I read Will Eisner's 'Contract With God' and I've got to say that it was definitely something that made me grin as I read. I couldn't help it. All the irony added into the graphic novel was just simply entertaining. The man makes a contract with god as a child going to America. He makes a life for himself, in charge of a synagog and a child placed at his door. As he grows up, his child passes away and he finds that God broke his contract. So he 'argues' with god and throws the contract written on a rock out the window. He starts becoming a business man, buying and selling property with the deeds of the synagog. Eventually, he asks the rabbis to make him a new contract with god. Thinking he's a good man, they agree and write him up a new contract. He dies shortly after and a child outside finds his contract that he had thrown away so many years ago. The child signs the contract himself.

Everything that was written I could see coming. It was an obvious thing. I think I just personally search for ironic situations in stories. So it made sense to me that everything that happened went as it did. As for Eisner himself, I think I greatly enjoy his sense of humor in his writing. It's almost tragic all the things that he puts this man through, but by the end, you just can't help thinking 'he deserved it.' Not at the beginning. It didn't seem like his daughter deserved to die. But once he grew up and started abusing his power, it just made sense that he would die. It was something I knew would happen to him. With the attitude the main character portrayed, it seemed fitting that god would be vengeful towards him.
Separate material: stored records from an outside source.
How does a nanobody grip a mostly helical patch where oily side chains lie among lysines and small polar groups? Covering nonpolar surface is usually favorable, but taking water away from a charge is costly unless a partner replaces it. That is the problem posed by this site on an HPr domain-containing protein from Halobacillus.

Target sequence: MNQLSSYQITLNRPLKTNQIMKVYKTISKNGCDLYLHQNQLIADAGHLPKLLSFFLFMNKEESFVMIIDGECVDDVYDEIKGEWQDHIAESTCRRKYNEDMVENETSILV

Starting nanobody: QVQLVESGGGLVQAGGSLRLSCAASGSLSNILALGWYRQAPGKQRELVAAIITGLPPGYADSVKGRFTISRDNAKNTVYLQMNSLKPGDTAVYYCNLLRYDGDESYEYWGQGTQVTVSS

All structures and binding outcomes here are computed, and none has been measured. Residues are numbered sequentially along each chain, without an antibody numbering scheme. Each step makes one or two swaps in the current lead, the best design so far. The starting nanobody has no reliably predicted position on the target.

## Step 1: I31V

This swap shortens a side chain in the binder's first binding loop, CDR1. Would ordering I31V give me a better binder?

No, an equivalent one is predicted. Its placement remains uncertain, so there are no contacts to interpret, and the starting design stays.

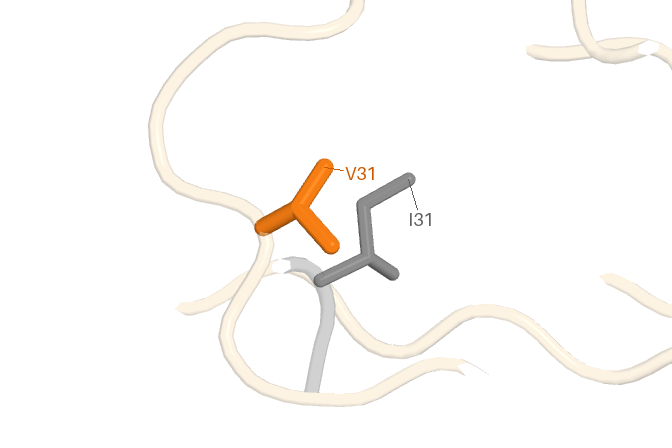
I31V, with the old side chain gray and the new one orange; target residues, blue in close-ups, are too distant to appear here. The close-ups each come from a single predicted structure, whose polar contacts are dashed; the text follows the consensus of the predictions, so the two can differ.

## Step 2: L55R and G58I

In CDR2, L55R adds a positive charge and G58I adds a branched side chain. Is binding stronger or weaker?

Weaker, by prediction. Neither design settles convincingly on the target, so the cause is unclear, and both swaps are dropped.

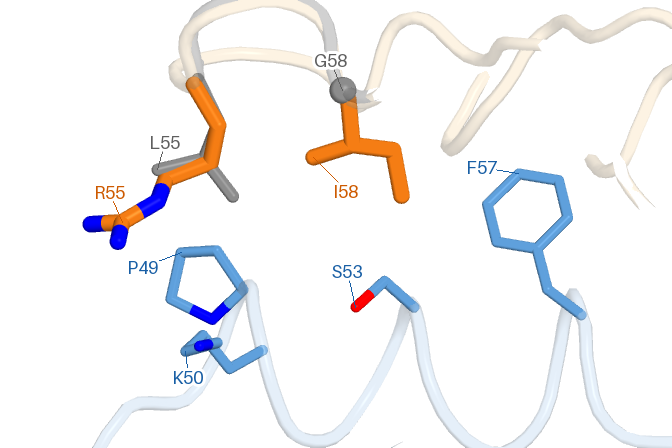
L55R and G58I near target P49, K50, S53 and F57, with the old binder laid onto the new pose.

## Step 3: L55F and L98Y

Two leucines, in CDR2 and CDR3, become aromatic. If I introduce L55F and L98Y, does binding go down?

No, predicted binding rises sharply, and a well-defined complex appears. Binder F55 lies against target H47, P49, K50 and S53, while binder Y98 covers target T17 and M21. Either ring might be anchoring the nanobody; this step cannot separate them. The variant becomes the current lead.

One thing that really interested me was how the words on the page became an art form in themselves. They could become different artistic forms that worked with the page more than a simple speech bubble with words in it. I remember on one particular page, the words formed into rain drops. It just seemed that they interacted more with the pages than usual comics that I'm used to reading. It gave off more of a mood than most words usually do. Eisner knew what he was doing and clearly was an excellent story teller and artist.